Instructions to follow: The entries that follow must be given again exactly, with the pictures excluded.
** Dataset records follows **
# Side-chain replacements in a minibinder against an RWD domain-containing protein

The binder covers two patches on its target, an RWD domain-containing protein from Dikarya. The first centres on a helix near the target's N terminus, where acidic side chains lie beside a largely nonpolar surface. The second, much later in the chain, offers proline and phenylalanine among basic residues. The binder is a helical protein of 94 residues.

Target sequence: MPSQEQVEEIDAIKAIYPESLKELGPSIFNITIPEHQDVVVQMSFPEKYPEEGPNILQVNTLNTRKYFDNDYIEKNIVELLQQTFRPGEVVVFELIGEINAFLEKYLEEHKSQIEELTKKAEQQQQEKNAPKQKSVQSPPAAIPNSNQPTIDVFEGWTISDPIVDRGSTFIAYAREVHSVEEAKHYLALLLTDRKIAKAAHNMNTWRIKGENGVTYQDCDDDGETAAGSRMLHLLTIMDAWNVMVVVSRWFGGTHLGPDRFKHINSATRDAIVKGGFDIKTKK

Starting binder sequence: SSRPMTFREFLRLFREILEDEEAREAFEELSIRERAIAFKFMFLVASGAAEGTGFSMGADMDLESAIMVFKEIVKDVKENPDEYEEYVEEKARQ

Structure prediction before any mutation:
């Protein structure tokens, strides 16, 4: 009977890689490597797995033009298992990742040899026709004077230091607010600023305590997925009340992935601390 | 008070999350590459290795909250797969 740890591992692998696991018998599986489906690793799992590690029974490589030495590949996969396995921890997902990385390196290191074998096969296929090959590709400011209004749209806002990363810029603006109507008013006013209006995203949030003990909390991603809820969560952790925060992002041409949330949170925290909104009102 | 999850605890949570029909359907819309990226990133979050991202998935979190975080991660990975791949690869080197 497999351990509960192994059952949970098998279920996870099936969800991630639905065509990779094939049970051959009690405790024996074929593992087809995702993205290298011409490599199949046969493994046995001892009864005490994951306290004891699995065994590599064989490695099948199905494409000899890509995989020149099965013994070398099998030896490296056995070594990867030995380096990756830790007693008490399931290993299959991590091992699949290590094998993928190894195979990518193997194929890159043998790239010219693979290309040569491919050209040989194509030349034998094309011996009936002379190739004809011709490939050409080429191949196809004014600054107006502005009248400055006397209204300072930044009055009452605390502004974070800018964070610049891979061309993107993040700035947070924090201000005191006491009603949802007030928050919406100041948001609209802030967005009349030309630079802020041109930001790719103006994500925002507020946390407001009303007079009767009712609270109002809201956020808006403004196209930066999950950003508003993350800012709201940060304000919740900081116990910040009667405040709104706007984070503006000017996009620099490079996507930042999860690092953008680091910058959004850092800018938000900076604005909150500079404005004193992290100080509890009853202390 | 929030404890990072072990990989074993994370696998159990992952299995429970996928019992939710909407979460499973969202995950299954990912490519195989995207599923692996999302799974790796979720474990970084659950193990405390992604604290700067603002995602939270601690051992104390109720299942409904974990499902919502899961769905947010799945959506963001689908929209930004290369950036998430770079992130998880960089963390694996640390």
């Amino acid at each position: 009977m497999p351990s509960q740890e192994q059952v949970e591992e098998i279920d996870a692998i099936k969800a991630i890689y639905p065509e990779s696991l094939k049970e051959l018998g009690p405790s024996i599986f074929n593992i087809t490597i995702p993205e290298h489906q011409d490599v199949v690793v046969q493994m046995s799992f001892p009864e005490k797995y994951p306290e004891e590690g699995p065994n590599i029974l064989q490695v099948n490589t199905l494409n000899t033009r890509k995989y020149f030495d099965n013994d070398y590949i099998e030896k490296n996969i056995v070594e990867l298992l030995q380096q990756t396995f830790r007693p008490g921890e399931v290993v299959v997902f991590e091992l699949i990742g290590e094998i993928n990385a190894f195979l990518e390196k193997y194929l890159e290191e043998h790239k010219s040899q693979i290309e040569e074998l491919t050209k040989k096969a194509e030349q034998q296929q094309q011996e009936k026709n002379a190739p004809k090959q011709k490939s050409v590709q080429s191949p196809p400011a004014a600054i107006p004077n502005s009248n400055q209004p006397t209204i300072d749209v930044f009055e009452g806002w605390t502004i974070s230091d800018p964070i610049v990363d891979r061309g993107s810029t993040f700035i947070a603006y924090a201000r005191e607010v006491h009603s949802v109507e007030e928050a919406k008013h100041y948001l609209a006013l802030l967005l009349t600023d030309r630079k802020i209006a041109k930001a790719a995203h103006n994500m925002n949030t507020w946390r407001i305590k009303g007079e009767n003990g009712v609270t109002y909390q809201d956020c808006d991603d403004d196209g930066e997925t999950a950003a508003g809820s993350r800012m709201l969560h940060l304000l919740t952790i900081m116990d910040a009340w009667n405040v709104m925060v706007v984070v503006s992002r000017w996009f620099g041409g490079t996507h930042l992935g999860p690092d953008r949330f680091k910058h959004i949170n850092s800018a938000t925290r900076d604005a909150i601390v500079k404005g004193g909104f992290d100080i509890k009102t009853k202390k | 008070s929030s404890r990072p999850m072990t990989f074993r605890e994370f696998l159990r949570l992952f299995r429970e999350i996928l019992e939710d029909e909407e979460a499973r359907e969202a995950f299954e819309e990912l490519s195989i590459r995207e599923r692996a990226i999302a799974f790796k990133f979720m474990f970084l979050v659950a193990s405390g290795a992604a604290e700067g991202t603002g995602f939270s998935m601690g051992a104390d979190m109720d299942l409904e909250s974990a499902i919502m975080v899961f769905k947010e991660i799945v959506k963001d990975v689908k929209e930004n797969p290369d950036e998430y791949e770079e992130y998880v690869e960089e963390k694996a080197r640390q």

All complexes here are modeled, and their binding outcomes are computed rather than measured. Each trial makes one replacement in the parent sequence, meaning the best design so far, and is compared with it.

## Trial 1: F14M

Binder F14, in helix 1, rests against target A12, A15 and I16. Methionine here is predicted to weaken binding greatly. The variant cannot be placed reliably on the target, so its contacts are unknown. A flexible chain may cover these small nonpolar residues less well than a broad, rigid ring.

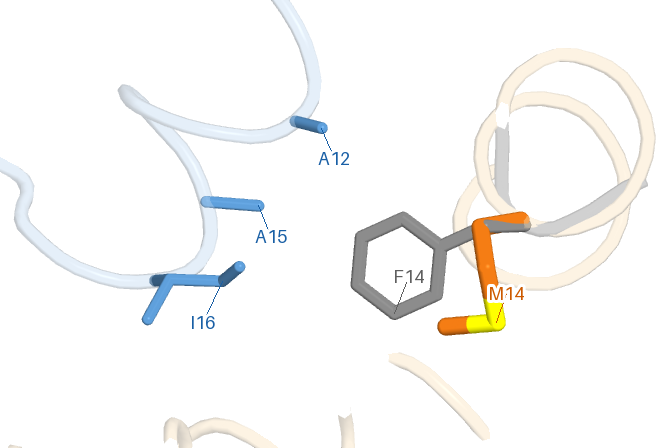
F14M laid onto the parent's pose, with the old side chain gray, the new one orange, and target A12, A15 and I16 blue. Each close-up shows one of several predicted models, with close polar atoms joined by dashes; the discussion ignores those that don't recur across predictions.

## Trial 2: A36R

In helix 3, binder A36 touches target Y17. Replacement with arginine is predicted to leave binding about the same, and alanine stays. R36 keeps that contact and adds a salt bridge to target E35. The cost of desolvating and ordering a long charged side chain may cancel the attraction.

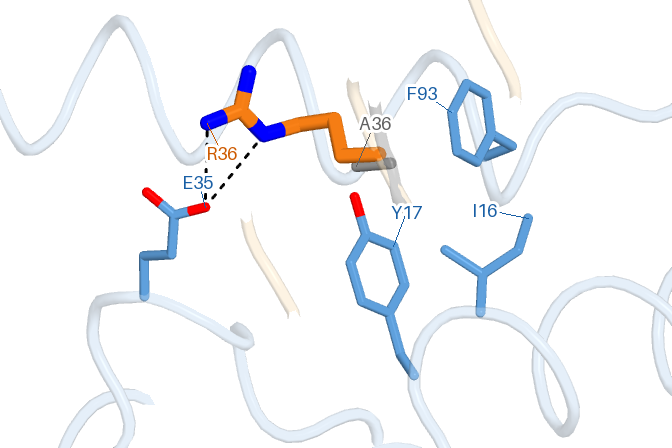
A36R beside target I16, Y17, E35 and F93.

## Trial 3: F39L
** End of Dataset records **
Solution for this problem:
# Side-chain replacements in a minibinder against an RWD domain-containing protein

The binder covers two patches on its target, an RWD domain-containing protein from Dikarya. The first centres on a helix near the target's N terminus, where acidic side chains lie beside a largely nonpolar surface. The second, much later in the chain, offers proline and phenylalanine among basic residues. The binder is a helical protein of 94 residues.

Target sequence: MPSQEQVEEIDAIKAIYPESLKELGPSIFNITIPEHQDVVVQMSFPEKYPEEGPNILQVNTLNTRKYFDNDYIEKNIVELLQQTFRPGEVVVFELIGEINAFLEKYLEEHKSQIEELTKKAEQQQQEKNAPKQKSVQSPPAAIPNSNQPTIDVFEGWTISDPIVDRGSTFIAYAREVHSVEEAKHYLALLLTDRKIAKAAHNMNTWRIKGENGVTYQDCDDDGETAAGSRMLHLLTIMDAWNVMVVVSRWFGGTHLGPDRFKHINSATRDAIVKGGFDIKTKK

Starting binder sequence: SSRPMTFREFLRLFREILEDEEAREAFEELSIRERAIAFKFMFLVASGAAEGTGFSMGADMDLESAIMVFKEIVKDVKENPDEYEEYVEEKARQ

Structure prediction before any mutation:
């Protein structure tokens, strides 16, 4: 009977890689490597797995033009298992990742040899026709004077230091607010600023305590997925009340992935601390 | 008070999350590459290795909250797969 740890591992692998696991018998599986489906690793799992590690029974490589030495590949996969396995921890997902990385390196290191074998096969296929090959590709400011209004749209806002990363810029603006109507008013006013209006995203949030003990909390991603809820969560952790925060992002041409949330949170925290909104009102 | 999850605890949570029909359907819309990226990133979050991202998935979190975080991660990975791949690869080197 497999351990509960192994059952949970098998279920996870099936969800991630639905065509990779094939049970051959009690405790024996074929593992087809995702993205290298011409490599199949046969493994046995001892009864005490994951306290004891699995065994590599064989490695099948199905494409000899890509995989020149099965013994070398099998030896490296056995070594990867030995380096990756830790007693008490399931290993299959991590091992699949290590094998993928190894195979990518193997194929890159043998790239010219693979290309040569491919050209040989194509030349034998094309011996009936002379190739004809011709490939050409080429191949196809004014600054107006502005009248400055006397209204300072930044009055009452605390502004974070800018964070610049891979061309993107993040700035947070924090201000005191006491009603949802007030928050919406100041948001609209802030967005009349030309630079802020041109930001790719103006994500925002507020946390407001009303007079009767009712609270109002809201956020808006403004196209930066999950950003508003993350800012709201940060304000919740900081116990910040009667405040709104706007984070503006000017996009620099490079996507930042999860690092953008680091910058959004850092800018938000900076604005909150500079404005004193992290100080509890009853202390 | 929030404890990072072990990989074993994370696998159990992952299995429970996928019992939710909407979460499973969202995950299954990912490519195989995207599923692996999302799974790796979720474990970084659950193990405390992604604290700067603002995602939270601690051992104390109720299942409904974990499902919502899961769905947010799945959506963001689908929209930004290369950036998430770079992130998880960089963390694996640390």
């Amino acid at each position: 009977m497999p351990s509960q740890e192994q059952v949970e591992e098998i279920d996870a692998i099936k969800a991630i890689y639905p065509e990779s696991l094939k049970e051959l018998g009690p405790s024996i599986f074929n593992i087809t490597i995702p993205e290298h489906q011409d490599v199949v690793v046969q493994m046995s799992f001892p009864e005490k797995y994951p306290e004891e590690g699995p065994n590599i029974l064989q490695v099948n490589t199905l494409n000899t033009r890509k995989y020149f030495d099965n013994d070398y590949i099998e030896k490296n996969i056995v070594e990867l298992l030995q380096q990756t396995f830790r007693p008490g921890e399931v290993v299959v997902f991590e091992l699949i990742g290590e094998i993928n990385a190894f195979l990518e390196k193997y194929l890159e290191e043998h790239k010219s040899q693979i290309e040569e074998l491919t050209k040989k096969a194509e030349q034998q296929q094309q011996e009936k026709n002379a190739p004809k090959q011709k490939s050409v590709q080429s191949p196809p400011a004014a600054i107006p004077n502005s009248n400055q209004p006397t209204i300072d749209v930044f009055e009452g806002w605390t502004i974070s230091d800018p964070i610049v990363d891979r061309g993107s810029t993040f700035i947070a603006y924090a201000r005191e607010v006491h009603s949802v109507e007030e928050a919406k008013h100041y948001l609209a006013l802030l967005l009349t600023d030309r630079k802020i209006a041109k930001a790719a995203h103006n994500m925002n949030t507020w946390r407001i305590k009303g007079e009767n003990g009712v609270t109002y909390q809201d956020c808006d991603d403004d196209g930066e997925t999950a950003a508003g809820s993350r800012m709201l969560h940060l304000l919740t952790i900081m116990d910040a009340w009667n405040v709104m925060v706007v984070v503006s992002r000017w996009f620099g041409g490079t996507h930042l992935g999860p690092d953008r949330f680091k910058h959004i949170n850092s800018a938000t925290r900076d604005a909150i601390v500079k404005g004193g909104f992290d100080i509890k009102t009853k202390k | 008070s929030s404890r990072p999850m072990t990989f074993r605890e994370f696998l159990r949570l992952f299995r429970e999350i996928l019992e939710d029909e909407e979460a499973r359907e969202a995950f299954e819309e990912l490519s195989i590459r995207e599923r692996a990226i999302a799974f790796k990133f979720m474990f970084l979050v659950a193990s405390g290795a992604a604290e700067g991202t603002g995602f939270s998935m601690g051992a104390d979190m109720d299942l409904e909250s974990a499902i919502m975080v899961f769905k947010e991660i799945v959506k963001d990975v689908k929209e930004n797969p290369d950036e998430y791949e770079e992130y998880v690869e960089e963390k694996a080197r640390q």

All complexes here are modeled, and their binding outcomes are computed rather than measured. Each trial makes one replacement in the parent sequence, meaning the best design so far, and is compared with it.

## Trial 1: F14M

Binder F14, in helix 1, rests against target A12, A15 and I16. Methionine here is predicted to weaken binding greatly. The variant cannot be placed reliably on the target, so its contacts are unknown. A flexible chain may cover these small nonpolar residues less well than a broad, rigid ring.

F14M laid onto the parent's pose, with the old side chain gray, the new one orange, and target A12, A15 and I16 blue. Each close-up shows one of several predicted models, with close polar atoms joined by dashes; the discussion ignores those that don't recur across predictions.

## Trial 2: A36R

In helix 3, binder A36 touches target Y17. Replacement with arginine is predicted to leave binding about the same, and alanine stays. R36 keeps that contact and adds a salt bridge to target E35. The cost of desolvating and ordering a long charged side chain may cancel the attraction.

A36R beside target I16, Y17, E35 and F93.

## Trial 3: F39L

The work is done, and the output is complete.